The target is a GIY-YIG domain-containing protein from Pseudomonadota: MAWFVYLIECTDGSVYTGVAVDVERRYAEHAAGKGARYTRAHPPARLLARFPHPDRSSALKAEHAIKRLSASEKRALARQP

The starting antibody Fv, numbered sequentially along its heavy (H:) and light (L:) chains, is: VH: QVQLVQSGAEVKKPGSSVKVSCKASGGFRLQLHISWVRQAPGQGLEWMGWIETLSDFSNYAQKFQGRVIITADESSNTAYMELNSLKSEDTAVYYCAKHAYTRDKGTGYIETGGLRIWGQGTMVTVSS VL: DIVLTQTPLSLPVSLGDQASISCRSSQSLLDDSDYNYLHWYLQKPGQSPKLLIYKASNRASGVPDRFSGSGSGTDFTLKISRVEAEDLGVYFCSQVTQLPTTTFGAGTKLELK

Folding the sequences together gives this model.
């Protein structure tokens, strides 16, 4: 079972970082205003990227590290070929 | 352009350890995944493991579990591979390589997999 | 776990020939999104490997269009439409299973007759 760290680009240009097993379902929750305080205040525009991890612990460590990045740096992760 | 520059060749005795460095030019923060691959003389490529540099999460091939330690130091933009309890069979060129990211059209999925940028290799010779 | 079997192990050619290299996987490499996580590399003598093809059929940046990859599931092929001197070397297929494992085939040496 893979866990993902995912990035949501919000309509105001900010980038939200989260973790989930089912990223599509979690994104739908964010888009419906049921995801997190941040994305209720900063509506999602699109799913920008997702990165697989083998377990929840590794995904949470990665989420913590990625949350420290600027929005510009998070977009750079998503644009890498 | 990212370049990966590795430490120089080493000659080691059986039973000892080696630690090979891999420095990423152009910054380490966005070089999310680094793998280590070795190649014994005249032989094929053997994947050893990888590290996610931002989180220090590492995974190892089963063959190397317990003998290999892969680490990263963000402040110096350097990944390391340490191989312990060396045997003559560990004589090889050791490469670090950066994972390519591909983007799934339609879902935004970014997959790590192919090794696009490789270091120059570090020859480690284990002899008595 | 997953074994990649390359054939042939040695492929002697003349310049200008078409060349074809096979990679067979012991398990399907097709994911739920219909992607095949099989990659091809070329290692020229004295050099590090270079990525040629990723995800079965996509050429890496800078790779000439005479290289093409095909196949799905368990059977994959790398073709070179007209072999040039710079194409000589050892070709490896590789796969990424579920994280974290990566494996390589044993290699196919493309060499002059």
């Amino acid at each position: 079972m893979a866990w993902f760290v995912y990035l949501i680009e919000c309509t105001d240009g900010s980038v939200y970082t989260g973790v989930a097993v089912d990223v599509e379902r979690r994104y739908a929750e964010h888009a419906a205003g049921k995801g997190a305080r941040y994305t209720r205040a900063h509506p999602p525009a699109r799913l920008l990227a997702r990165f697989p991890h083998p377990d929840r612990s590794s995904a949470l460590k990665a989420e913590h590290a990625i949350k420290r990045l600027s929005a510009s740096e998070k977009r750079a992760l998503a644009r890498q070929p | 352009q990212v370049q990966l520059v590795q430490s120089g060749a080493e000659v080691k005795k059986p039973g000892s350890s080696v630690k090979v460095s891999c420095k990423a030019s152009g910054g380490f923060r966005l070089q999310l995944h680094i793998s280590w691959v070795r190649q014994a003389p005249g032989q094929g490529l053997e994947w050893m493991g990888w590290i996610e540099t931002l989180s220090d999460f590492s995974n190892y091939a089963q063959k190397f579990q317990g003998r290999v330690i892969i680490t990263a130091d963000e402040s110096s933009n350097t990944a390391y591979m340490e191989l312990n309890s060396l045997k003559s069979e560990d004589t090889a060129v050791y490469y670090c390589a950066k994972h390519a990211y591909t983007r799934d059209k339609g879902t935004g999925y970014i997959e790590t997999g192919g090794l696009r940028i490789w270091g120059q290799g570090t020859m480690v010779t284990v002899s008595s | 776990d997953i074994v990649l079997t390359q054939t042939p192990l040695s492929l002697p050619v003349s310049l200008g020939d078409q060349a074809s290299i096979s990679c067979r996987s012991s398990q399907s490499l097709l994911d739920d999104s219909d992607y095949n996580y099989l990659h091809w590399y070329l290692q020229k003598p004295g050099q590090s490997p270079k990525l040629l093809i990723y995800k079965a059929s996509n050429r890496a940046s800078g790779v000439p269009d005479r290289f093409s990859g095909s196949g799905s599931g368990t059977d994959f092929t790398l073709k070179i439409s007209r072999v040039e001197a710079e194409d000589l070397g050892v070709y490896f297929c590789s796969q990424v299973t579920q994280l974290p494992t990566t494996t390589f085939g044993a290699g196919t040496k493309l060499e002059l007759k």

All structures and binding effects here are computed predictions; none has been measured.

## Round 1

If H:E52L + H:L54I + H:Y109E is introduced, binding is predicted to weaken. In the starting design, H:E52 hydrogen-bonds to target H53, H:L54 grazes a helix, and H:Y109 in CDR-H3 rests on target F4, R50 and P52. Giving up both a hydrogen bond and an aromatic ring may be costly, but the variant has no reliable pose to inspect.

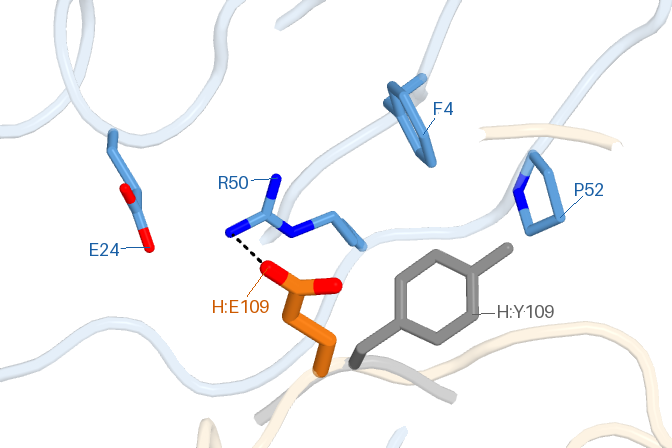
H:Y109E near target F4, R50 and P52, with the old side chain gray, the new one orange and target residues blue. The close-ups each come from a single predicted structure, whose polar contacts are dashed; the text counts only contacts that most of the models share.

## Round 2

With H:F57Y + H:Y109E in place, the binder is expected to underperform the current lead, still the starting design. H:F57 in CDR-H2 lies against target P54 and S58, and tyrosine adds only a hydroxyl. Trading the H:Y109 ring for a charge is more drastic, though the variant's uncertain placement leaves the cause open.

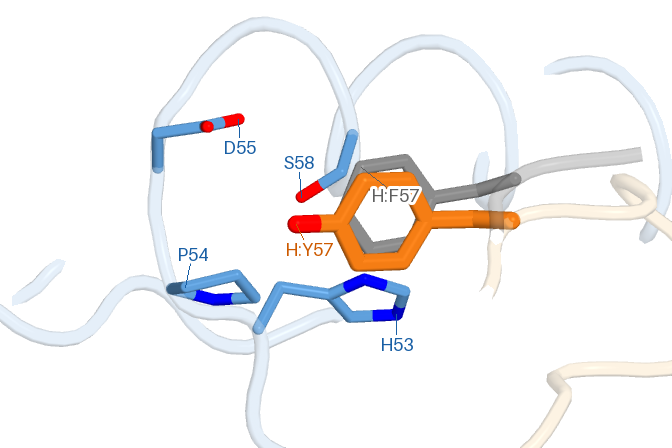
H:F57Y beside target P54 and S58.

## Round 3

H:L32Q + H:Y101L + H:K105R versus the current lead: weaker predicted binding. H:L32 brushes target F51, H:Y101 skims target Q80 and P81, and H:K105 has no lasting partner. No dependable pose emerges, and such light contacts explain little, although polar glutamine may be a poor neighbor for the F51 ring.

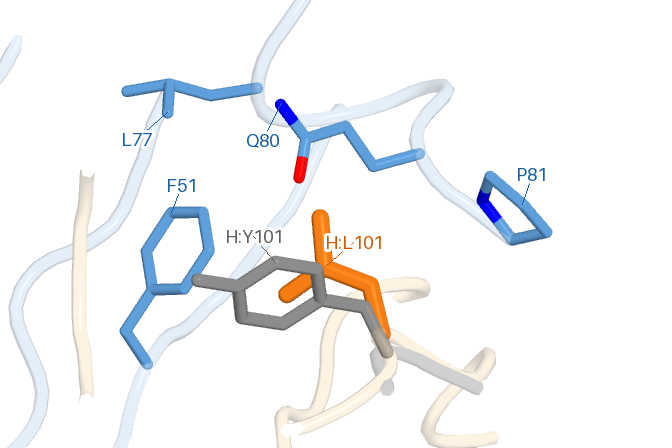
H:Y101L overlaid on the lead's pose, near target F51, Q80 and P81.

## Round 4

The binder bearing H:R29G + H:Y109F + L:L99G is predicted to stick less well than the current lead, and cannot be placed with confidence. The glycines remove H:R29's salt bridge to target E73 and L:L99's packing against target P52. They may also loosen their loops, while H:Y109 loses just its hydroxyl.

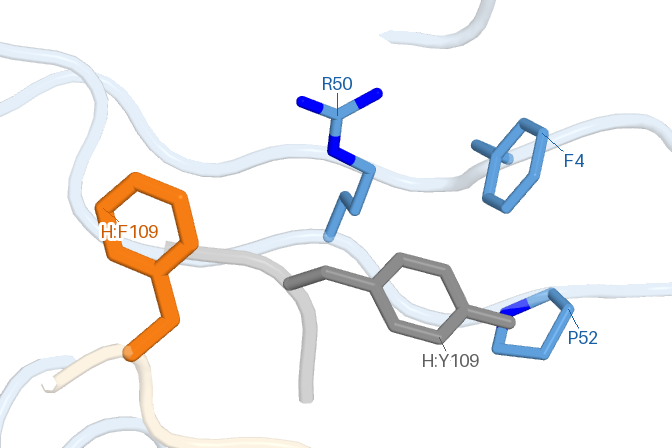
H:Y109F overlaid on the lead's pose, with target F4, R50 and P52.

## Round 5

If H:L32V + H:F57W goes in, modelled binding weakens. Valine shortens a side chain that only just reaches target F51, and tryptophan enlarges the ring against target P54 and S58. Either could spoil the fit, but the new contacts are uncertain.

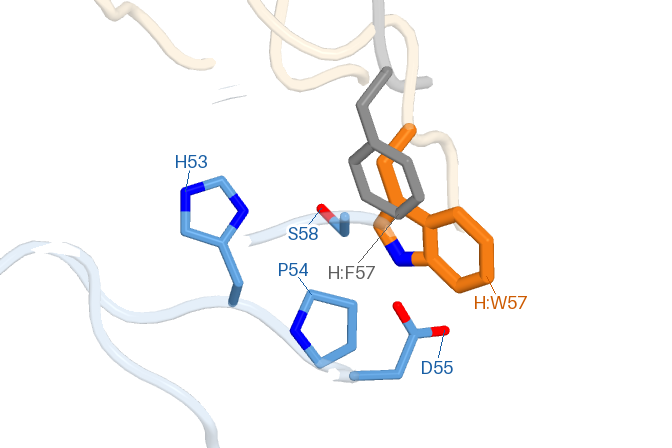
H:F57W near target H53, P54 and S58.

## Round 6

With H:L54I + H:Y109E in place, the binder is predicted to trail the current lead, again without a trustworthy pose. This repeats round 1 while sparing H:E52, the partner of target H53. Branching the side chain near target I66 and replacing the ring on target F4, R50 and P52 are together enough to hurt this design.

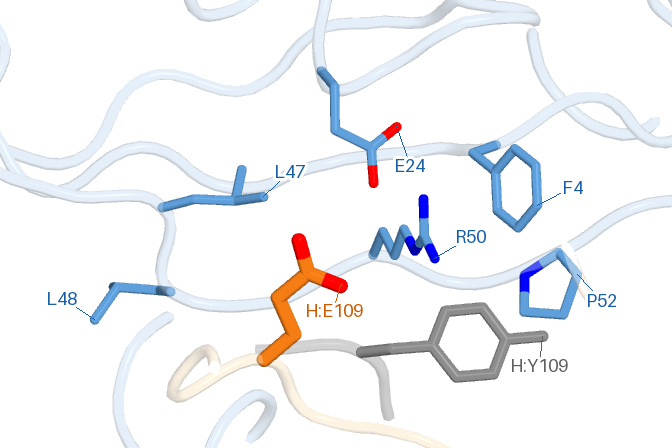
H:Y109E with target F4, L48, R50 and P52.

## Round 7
━━━━━━━━━━
**Directions**
From the records, copy out each line that includes the string "overlaid".

**Answer to this exercise**
H:Y101L overlaid on the lead's pose, near target F51, Q80 and P81.
H:Y109F overlaid on the lead's pose, with target F4, R50 and P52.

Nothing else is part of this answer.